Action item: Your output must be the lines below from the line containing "Problem. D6, in" to the line containing "L92R with target L38 and L120.", both lines included, reproduced exactly and without pictures.
---
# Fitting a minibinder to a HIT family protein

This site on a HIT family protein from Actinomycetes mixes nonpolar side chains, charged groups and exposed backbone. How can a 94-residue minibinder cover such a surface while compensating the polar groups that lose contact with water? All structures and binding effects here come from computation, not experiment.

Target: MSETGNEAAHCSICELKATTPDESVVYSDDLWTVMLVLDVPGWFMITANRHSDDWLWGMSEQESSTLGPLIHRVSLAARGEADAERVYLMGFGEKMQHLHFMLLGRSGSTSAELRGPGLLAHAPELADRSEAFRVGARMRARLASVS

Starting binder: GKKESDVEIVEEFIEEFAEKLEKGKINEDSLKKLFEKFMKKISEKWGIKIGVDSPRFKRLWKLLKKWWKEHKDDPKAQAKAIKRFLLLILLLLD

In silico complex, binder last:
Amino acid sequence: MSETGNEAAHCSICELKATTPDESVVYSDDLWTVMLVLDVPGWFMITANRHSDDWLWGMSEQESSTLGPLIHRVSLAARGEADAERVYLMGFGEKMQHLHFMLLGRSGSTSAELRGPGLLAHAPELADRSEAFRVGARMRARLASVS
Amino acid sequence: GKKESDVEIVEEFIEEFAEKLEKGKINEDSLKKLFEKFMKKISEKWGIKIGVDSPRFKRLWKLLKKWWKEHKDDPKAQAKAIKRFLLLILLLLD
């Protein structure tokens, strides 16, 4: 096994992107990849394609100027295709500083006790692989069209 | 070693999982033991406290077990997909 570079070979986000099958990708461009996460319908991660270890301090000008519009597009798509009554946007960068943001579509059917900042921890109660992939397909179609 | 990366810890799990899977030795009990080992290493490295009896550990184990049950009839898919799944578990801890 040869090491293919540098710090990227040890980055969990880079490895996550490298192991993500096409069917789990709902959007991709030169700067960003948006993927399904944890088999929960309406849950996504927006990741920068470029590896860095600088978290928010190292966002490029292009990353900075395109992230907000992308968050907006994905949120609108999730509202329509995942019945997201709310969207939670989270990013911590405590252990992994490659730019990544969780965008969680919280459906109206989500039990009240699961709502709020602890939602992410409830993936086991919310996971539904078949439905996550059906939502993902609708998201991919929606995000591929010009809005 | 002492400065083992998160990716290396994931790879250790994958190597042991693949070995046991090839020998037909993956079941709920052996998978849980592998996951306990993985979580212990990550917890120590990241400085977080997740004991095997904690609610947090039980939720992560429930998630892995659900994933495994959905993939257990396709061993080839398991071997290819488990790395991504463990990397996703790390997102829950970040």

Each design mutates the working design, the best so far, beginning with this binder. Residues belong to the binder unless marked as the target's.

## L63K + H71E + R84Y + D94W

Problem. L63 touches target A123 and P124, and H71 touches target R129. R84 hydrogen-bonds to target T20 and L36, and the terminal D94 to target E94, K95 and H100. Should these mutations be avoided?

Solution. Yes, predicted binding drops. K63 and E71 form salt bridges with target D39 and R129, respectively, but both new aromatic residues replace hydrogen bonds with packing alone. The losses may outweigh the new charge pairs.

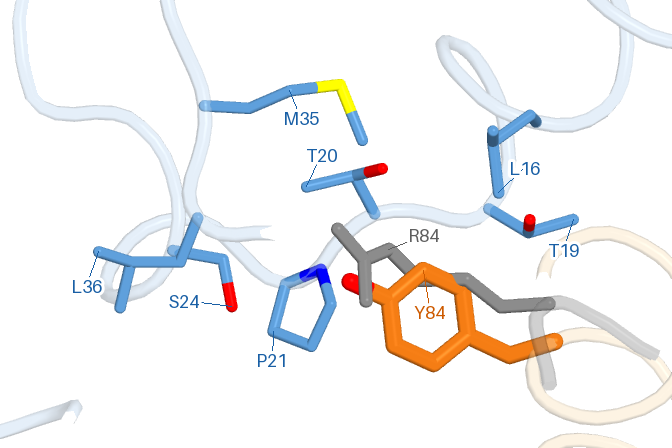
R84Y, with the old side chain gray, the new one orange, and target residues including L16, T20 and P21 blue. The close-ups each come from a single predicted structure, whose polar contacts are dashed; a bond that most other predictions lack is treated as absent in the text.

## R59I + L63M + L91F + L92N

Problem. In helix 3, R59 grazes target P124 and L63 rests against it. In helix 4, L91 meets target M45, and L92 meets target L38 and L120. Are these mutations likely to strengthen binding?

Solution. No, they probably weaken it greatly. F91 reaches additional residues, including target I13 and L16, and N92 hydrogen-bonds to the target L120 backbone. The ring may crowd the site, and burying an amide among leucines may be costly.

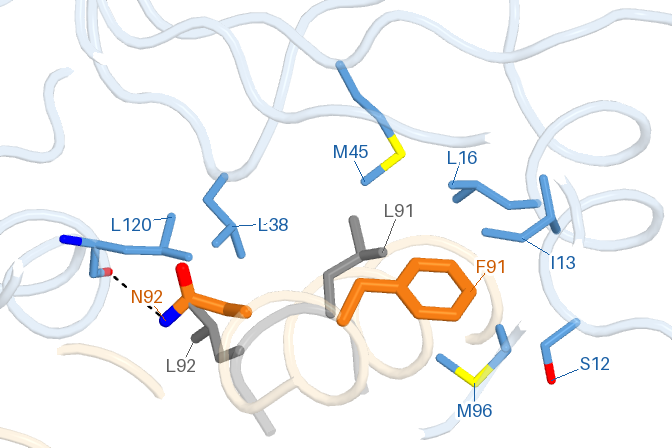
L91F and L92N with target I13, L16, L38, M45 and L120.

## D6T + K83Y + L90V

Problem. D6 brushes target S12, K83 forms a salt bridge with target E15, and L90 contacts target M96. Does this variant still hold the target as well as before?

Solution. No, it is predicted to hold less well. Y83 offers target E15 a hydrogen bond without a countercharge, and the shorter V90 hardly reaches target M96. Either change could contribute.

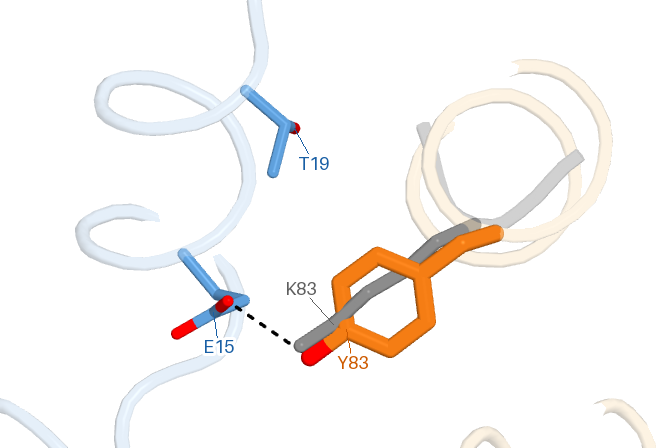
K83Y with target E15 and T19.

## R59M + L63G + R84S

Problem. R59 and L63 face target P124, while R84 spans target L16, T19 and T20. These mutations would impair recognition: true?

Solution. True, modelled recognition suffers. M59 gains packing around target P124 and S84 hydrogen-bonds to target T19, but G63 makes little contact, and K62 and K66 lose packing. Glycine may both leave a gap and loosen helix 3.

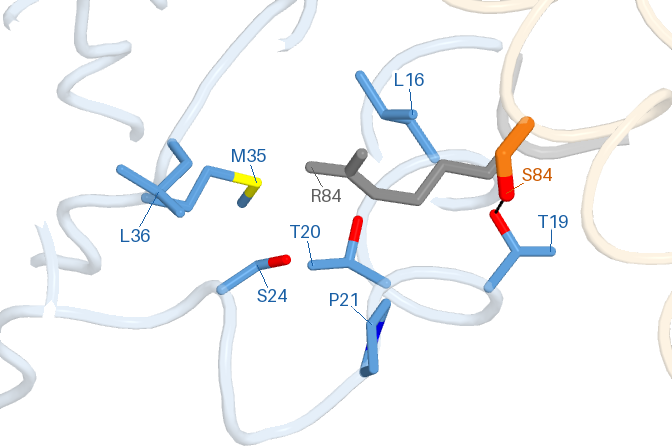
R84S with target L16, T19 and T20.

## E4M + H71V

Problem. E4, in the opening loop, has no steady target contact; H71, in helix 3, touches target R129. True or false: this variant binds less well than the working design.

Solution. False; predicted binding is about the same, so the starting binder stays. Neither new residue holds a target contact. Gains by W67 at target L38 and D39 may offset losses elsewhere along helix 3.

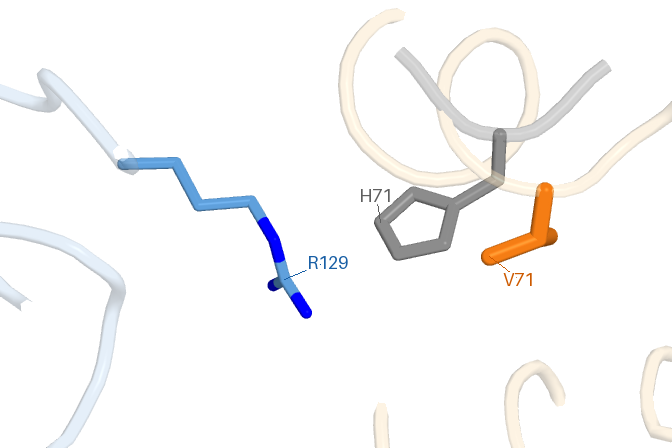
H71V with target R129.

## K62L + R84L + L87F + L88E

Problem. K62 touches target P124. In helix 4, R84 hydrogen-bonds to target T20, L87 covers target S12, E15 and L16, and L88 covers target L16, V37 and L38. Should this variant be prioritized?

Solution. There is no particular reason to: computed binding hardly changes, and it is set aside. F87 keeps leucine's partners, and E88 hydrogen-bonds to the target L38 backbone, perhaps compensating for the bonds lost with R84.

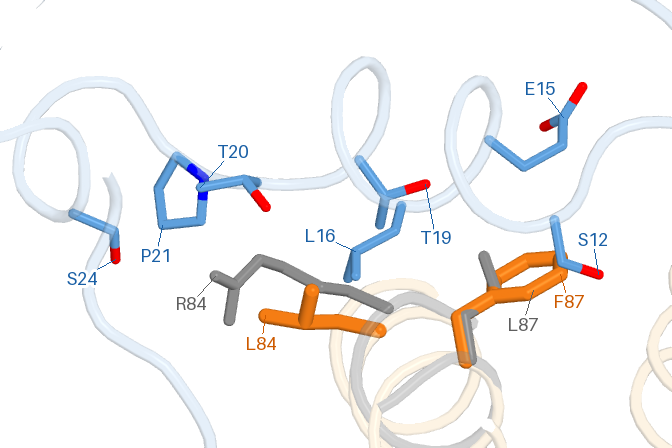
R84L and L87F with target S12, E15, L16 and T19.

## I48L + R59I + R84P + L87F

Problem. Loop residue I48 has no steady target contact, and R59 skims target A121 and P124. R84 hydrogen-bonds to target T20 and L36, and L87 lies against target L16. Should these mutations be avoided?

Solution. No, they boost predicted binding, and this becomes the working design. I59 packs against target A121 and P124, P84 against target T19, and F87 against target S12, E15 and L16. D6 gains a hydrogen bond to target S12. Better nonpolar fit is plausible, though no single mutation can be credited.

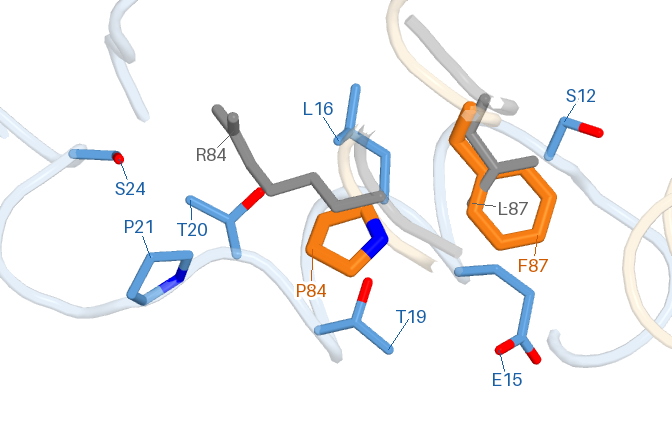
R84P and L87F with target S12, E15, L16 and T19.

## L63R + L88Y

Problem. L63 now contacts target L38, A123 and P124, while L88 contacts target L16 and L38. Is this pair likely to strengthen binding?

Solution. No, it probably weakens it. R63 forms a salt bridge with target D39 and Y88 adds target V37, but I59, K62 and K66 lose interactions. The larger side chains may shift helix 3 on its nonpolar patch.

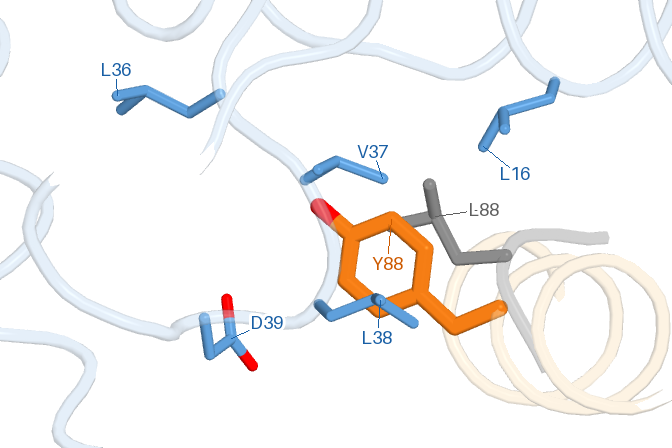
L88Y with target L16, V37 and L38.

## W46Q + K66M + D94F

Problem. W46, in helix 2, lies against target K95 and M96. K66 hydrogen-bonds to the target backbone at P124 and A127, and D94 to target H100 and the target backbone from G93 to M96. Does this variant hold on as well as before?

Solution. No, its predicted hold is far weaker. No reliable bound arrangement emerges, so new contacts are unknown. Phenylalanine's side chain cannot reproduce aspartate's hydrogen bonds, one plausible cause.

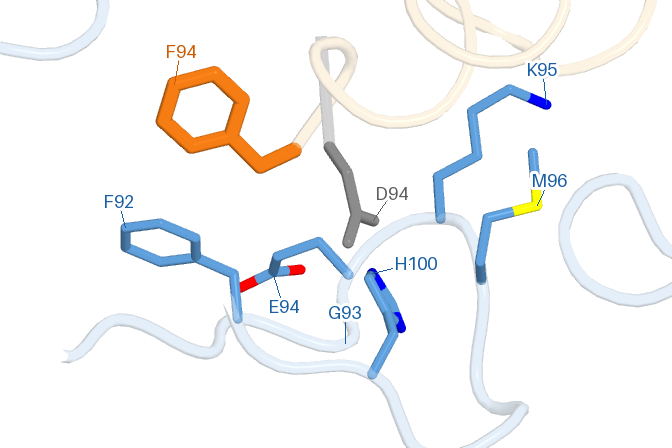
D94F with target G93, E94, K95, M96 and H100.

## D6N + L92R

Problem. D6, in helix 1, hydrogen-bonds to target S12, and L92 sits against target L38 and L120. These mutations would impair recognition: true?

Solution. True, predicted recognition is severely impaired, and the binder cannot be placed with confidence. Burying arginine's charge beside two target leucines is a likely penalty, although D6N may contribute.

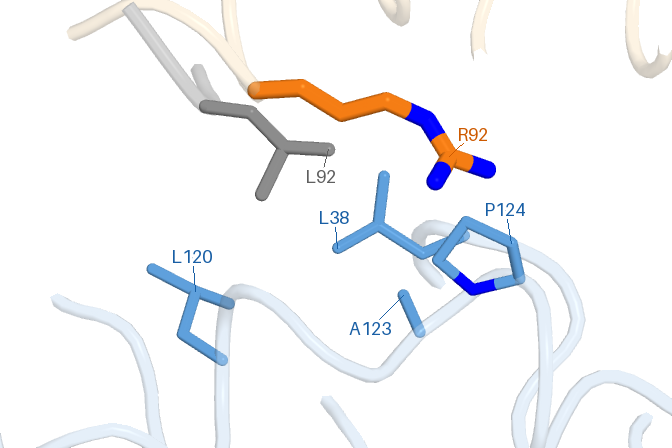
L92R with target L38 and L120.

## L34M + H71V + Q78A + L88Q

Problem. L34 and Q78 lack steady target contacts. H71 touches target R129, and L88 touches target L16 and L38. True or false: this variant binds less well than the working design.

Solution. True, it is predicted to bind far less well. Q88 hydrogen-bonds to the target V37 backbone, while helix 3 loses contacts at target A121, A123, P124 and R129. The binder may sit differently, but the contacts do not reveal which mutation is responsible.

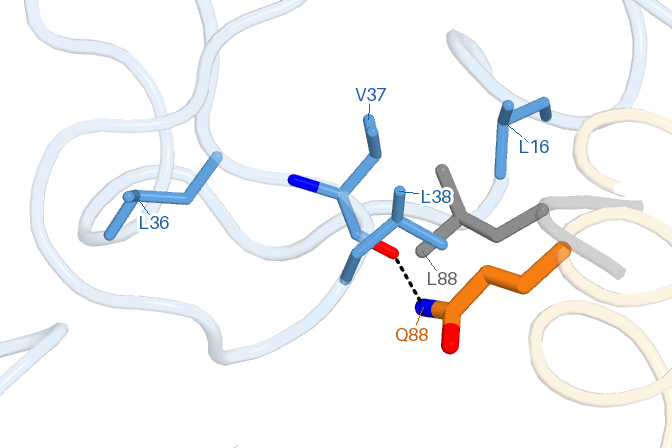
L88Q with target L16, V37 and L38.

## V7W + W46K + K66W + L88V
---
Solution to the problem:
Problem. D6, in helix 1, hydrogen-bonds to target S12, and L92 sits against target L38 and L120. These mutations would impair recognition: true?

Solution. True, predicted recognition is severely impaired, and the binder cannot be placed with confidence. Burying arginine's charge beside two target leucines is a likely penalty, although D6N may contribute.

L92R with target L38 and L120.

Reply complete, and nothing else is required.